Pese a las dudas, decidí investigar el robo. La desaparición y búsqueda de objetos o documentos era una de sus especialidades. Además, consideré que los objetos que faltaban en su habitación podrían resultar más útiles para la observación en esas circunstancias que en el análisis de las causas de la muerte en el almacén. La prensa de días posteriores no había publicado nada nuevo, por lo que, al parecer, el misterio seguía sin resolverse.
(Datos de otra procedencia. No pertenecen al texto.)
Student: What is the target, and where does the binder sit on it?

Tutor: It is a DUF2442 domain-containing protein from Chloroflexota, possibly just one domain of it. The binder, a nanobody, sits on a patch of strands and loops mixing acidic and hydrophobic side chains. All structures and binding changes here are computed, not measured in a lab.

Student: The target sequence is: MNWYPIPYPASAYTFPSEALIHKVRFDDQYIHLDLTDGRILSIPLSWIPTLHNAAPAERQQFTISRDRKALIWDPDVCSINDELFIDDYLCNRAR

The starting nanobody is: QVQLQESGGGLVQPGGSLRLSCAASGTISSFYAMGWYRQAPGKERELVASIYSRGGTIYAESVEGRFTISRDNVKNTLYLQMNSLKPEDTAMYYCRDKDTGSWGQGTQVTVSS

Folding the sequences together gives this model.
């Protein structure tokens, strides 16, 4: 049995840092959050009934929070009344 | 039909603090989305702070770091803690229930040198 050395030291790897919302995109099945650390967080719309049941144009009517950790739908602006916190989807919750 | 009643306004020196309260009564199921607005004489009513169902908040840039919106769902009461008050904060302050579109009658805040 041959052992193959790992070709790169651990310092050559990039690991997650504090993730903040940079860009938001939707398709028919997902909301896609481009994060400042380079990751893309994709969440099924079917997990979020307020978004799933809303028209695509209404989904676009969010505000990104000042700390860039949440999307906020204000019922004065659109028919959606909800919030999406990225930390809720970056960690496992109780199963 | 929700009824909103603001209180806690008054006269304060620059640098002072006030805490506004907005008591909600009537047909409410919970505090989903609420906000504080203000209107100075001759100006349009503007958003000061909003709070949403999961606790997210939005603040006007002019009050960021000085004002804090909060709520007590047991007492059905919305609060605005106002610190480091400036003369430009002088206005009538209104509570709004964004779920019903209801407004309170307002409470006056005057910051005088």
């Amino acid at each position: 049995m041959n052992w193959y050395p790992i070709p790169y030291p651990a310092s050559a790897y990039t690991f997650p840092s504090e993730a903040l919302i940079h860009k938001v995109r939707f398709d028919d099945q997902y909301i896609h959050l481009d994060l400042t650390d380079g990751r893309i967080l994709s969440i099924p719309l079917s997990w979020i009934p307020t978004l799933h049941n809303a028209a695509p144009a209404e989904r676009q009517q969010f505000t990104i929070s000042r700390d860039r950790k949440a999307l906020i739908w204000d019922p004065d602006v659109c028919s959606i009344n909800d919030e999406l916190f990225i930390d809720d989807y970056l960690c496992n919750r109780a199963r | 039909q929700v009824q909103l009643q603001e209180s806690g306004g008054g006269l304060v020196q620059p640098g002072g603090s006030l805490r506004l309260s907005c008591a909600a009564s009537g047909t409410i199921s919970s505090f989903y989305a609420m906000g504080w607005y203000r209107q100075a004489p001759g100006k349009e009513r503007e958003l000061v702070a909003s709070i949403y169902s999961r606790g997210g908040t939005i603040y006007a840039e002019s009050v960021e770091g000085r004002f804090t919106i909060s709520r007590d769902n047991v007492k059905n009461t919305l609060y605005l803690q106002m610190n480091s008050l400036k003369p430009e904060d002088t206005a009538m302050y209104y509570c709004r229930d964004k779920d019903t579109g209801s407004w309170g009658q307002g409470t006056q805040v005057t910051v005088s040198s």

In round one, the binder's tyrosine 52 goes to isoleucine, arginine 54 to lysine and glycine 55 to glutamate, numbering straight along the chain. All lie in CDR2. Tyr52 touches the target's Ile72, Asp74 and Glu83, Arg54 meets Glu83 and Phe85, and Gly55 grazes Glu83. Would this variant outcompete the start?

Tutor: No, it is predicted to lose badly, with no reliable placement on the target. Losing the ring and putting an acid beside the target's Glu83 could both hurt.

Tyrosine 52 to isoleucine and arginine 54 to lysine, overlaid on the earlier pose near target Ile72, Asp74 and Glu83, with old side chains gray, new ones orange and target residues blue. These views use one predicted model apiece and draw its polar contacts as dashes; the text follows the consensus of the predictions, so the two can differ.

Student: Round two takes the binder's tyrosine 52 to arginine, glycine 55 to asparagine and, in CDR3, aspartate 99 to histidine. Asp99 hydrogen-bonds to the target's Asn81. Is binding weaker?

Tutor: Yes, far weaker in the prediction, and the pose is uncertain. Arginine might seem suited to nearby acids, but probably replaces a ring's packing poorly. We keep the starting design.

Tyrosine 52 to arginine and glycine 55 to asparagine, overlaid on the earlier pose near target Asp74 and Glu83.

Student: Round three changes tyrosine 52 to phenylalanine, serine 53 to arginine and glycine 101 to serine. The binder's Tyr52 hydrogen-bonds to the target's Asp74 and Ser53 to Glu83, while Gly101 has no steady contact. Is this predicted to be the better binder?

La columnata de acceso al Museo Británico continuaba luciendo su habitual porte señorial. El vestíbulo del edificio bullía con diferentes grupos que entraban y salían con absoluta normalidad. Nada hacía indicar que en su interior se hubiera producido la sustracción de ningún objeto. Quizá, cinco días después todo estuviera ya resuelto.
Me dirigí al pabellón número siete, en el que se exponían las diversas reliquias del territorio colonial de ultramar. Por regla general, si bien las piezas expuestas en la sala no tenían la grandeza que poseían las traídas de otras partes del imperio como India, o la extraordinaria calidad artística de las adquisiciones de Grecia o Persia, dejaban en la mente del visitante un bonito recuerdo por lo pintoresco de sus diseños.
Sin embargo, el pabellón se encontraba cerrado. Las enormes puertas color caoba se encontraban custodiadas por un bisoño agente. Éste mostró un exagerado nerviosismo cuando me acerqué para hablar con él.
− No está permitido el paso –dijo decidido según se incorporaba desde su silla.
− Perdone, no quiero importunarle –dije tratando de tranquilizar-, mi nombre es John
Watson. Mi socio, el señor Sherlock Holmes, y yo asesoramos a Scotland Yard en la
resolución de numerosos casos.
− No me importa quién es usted –dijo, reforzado en su postura-. He recibido órdenes de no dejar pasar a nadie.
− Watson, no se deje tratar así por este mequetrefe. Piense algo –otra vez, esa voz en mi cabeza. Y, otra vez, sabía que tenía razón con lo que me decía.